The Valley of the Kings of Luxor, the most valuable cemetery of pharaohs, is an inexhaustible source of archaeological discoveries. In early September, an expedition discovered the tomb of a royal goldsmith named Amenemhat who lived during the 18th dynasty of Ancient Egypt (1550 BC to 1292 BC), the mythical era of Tutankhamun, Hatshepsut and Nefertiti.
The underground chamber also contains various skeletons, several sarcophagi, and other objects such as statues, jewels and some 50 funeral cones, which experts consider an important discovery.
According to the archaeologists responsible for the expedition, the fact that most of the funeral cones belong to high officials suggests that their remains are buried in nearby chambers, so they expect new finds to occur during the next few weeks.
“It is a significant discovery in all fields,” said Khaled Alnani, Minister of Antiquities. “The work has not been finished. We hope to make new announcements next month, “added the minister, who traveled to the city of Luxor, located in the south of the country, to announce the finding.
The archaeological site was used for funerary purposes during different periods of Ancient Egypt.
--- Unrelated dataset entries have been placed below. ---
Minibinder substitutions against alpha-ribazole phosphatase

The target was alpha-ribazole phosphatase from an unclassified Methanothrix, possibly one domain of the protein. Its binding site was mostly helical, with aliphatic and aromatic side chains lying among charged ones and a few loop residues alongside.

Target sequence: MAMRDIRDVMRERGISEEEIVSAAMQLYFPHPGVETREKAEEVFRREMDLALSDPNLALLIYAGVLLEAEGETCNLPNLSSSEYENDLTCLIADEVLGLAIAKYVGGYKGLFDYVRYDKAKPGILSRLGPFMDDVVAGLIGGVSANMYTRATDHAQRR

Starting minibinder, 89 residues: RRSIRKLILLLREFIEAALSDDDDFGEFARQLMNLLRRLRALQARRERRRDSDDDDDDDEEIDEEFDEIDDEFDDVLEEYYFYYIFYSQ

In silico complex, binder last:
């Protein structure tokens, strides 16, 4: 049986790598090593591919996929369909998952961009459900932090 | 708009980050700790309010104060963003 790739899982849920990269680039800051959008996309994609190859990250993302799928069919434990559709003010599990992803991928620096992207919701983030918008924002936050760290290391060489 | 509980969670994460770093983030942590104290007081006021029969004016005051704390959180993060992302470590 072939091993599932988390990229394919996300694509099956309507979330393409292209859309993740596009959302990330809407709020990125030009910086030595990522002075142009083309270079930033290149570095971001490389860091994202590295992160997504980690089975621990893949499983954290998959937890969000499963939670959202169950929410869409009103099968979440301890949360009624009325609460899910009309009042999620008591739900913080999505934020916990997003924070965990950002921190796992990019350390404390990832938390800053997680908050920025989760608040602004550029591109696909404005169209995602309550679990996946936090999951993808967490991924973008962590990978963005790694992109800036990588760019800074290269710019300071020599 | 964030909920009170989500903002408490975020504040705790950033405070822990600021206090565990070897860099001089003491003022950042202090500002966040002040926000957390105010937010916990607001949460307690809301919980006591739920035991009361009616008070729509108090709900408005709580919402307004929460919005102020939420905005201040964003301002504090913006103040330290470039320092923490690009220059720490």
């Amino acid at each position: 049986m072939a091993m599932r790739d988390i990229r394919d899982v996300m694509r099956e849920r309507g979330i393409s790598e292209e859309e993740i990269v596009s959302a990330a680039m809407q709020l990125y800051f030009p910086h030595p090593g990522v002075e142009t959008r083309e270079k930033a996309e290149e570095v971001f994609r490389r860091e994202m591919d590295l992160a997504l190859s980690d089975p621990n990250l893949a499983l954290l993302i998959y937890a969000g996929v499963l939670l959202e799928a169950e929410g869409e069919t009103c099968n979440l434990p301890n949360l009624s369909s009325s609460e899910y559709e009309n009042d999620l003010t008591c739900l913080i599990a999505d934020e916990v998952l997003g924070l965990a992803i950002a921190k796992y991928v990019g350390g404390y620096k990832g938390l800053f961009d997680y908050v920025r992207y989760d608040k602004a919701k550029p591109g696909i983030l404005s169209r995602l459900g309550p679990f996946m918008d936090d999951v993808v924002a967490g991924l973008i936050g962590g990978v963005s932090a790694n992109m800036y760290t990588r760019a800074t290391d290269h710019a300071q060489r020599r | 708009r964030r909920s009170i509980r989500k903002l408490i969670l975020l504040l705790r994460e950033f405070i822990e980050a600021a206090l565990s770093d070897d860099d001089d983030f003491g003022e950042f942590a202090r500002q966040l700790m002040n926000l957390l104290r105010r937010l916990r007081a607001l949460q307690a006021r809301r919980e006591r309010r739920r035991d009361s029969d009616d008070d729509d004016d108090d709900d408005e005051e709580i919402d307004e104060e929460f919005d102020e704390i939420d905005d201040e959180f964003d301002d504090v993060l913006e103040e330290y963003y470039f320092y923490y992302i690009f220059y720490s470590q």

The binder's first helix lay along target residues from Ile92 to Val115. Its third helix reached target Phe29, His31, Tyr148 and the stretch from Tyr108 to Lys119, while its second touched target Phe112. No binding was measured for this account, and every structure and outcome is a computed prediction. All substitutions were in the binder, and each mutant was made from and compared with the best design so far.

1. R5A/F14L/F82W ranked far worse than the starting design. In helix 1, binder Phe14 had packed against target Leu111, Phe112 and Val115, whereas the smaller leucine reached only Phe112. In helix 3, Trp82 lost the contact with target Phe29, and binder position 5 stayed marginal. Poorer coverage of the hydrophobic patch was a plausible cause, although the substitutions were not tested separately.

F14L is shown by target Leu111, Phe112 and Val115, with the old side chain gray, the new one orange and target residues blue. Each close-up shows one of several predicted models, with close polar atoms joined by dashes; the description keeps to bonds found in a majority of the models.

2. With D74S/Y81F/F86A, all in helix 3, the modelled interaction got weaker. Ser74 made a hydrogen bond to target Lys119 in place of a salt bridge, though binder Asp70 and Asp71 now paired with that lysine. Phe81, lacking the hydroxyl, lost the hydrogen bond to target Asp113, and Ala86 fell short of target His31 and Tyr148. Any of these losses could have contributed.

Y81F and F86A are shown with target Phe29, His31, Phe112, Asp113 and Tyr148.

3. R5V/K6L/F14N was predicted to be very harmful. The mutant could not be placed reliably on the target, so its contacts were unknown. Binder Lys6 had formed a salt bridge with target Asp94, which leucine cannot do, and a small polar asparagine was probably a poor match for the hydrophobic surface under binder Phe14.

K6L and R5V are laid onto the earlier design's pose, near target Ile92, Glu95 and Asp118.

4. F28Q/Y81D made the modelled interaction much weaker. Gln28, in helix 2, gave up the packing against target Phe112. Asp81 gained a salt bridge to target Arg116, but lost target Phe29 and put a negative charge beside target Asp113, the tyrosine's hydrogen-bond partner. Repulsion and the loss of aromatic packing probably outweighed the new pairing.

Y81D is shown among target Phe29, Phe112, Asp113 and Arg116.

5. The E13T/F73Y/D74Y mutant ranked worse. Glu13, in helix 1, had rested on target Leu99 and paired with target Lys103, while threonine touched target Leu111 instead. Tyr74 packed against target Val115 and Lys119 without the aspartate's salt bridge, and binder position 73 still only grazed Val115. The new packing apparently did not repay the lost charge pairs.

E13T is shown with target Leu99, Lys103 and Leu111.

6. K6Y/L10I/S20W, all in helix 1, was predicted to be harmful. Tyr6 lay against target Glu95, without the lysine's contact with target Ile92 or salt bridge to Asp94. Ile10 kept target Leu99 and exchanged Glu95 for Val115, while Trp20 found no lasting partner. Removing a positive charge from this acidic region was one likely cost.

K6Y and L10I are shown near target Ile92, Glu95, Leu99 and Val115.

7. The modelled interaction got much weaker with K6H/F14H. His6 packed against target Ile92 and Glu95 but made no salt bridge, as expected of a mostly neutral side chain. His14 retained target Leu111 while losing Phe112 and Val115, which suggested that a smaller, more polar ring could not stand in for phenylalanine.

According to the first investigations, it is believed that the tomb was reused during the third intermediate period of Ancient Egypt (between 1070 BC and 650 BC), when the Nile Valley was divided into two political units, one directed from Tanis, in Lower Egypt, and the other from Thebes, in Upper Egypt.
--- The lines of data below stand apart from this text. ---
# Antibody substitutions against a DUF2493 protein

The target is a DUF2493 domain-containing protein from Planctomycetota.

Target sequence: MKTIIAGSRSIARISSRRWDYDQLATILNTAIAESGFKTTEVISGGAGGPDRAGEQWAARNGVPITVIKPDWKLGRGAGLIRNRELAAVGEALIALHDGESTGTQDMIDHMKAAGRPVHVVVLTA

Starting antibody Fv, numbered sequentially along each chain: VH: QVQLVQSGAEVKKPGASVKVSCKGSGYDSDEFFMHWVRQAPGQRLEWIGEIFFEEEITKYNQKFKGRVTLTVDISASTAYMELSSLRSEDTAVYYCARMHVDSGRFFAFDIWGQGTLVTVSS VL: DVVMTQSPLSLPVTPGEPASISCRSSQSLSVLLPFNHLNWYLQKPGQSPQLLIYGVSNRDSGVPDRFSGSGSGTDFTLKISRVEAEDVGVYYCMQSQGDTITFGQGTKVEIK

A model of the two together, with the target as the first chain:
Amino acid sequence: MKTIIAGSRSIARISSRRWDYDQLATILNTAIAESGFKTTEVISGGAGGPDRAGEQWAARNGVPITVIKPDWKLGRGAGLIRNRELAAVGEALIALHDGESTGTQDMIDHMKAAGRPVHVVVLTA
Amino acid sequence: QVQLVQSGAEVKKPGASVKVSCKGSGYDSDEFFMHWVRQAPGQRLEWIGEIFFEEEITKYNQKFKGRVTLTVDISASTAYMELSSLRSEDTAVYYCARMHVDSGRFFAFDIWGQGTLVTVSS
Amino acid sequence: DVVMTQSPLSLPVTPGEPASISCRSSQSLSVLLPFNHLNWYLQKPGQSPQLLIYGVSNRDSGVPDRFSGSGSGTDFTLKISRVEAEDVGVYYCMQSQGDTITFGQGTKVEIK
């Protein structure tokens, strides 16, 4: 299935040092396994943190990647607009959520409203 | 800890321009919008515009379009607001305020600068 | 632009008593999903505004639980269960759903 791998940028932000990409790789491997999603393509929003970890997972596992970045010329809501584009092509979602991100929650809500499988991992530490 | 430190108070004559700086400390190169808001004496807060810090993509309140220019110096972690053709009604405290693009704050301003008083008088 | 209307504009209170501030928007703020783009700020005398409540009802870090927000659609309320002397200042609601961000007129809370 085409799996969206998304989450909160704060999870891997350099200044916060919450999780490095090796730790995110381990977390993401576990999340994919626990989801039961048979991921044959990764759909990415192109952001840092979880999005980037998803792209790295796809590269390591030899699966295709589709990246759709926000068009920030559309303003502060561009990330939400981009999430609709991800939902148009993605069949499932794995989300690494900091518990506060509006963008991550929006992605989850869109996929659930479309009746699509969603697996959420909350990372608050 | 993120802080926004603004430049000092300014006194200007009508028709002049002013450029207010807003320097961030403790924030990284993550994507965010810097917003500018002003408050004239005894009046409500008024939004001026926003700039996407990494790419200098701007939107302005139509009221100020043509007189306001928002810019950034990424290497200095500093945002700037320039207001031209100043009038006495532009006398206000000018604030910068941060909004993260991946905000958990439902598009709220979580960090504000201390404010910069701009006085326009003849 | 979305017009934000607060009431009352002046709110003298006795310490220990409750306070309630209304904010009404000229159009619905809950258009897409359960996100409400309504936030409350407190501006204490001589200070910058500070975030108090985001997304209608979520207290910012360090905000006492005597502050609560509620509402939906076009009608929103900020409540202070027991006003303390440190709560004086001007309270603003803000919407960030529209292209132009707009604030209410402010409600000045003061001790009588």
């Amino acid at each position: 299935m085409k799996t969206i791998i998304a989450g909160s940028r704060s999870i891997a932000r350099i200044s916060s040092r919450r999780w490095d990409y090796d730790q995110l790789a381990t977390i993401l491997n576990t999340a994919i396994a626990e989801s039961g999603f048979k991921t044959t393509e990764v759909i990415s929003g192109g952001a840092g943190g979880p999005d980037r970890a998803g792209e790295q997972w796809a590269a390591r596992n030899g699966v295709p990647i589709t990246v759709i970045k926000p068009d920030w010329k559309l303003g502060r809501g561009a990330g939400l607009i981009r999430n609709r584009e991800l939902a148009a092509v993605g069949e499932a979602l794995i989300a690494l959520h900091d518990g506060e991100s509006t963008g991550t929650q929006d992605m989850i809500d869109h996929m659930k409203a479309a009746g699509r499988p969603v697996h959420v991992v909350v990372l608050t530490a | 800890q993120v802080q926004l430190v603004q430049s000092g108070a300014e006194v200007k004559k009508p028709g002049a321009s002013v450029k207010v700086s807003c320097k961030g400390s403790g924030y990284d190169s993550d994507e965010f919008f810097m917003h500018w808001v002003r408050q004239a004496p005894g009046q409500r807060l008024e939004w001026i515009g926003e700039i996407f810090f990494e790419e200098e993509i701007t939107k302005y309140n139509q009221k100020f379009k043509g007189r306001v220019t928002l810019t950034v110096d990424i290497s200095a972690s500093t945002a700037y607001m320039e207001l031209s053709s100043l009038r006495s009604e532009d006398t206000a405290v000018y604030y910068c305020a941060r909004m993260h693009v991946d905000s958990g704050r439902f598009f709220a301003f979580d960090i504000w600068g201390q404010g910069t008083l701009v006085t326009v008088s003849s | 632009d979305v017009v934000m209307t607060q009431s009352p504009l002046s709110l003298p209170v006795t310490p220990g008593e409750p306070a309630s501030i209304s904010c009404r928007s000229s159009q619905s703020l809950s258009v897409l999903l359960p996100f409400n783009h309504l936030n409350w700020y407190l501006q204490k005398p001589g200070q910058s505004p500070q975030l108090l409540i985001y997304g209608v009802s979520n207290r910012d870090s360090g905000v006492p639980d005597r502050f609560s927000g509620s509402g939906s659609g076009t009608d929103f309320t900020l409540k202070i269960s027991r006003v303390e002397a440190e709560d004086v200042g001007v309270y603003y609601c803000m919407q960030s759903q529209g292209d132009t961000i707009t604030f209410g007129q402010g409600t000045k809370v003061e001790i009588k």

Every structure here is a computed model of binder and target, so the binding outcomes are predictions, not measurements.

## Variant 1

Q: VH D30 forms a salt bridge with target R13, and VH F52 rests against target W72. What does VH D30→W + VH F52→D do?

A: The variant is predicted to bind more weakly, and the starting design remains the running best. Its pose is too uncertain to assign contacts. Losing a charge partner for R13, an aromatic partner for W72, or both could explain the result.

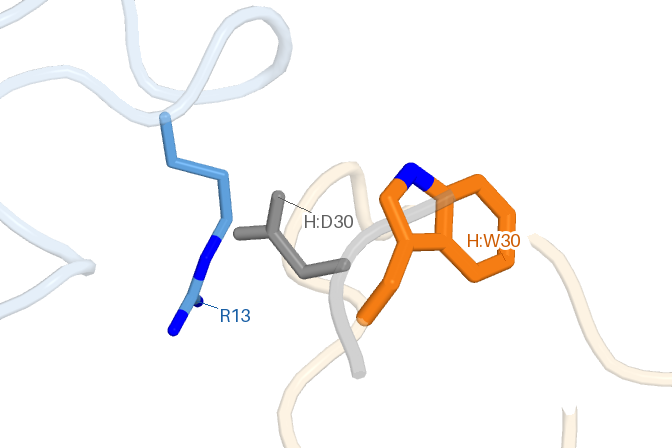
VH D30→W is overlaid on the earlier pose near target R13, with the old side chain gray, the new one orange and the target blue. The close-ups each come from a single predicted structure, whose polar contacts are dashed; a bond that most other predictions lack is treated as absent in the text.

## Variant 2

In a room adjacent to the main one, three mummies were found in two coffins belonging to the Middle Kingdom (between 2050 BC and 1800 BC), along with various artifacts and poetic texts, so during the coming months, the archaeologists of the expedition will have work to extract all present information.
2017 is a year of remarkable archaeological finds, like a colossus in last March corresponding to Pharaoh Psamtik I . The remains of the mammoth statue were buried in a suburb of Cairo and came to light casually as a group of workers dug the ground to build the foundations of a building.
However, some experts have pointed out that the current Egyptian authorities tend to exaggerate the scientific importance of the remains found as part of a strategy to try to recover the battered tourist sector, one of the traditional props of the country’s economy. In fact, as usual in recent times, the discovery of the funeral site was presented to the media with great pomp.
Last year was the hardest for tourism companies, as only 4.8 million foreign visitors visited the country, less than a third of those received in 2010, the year before the Revolution. And at the end of 2015, an attack shot down a Russian plane causing the death of the 224 people on board.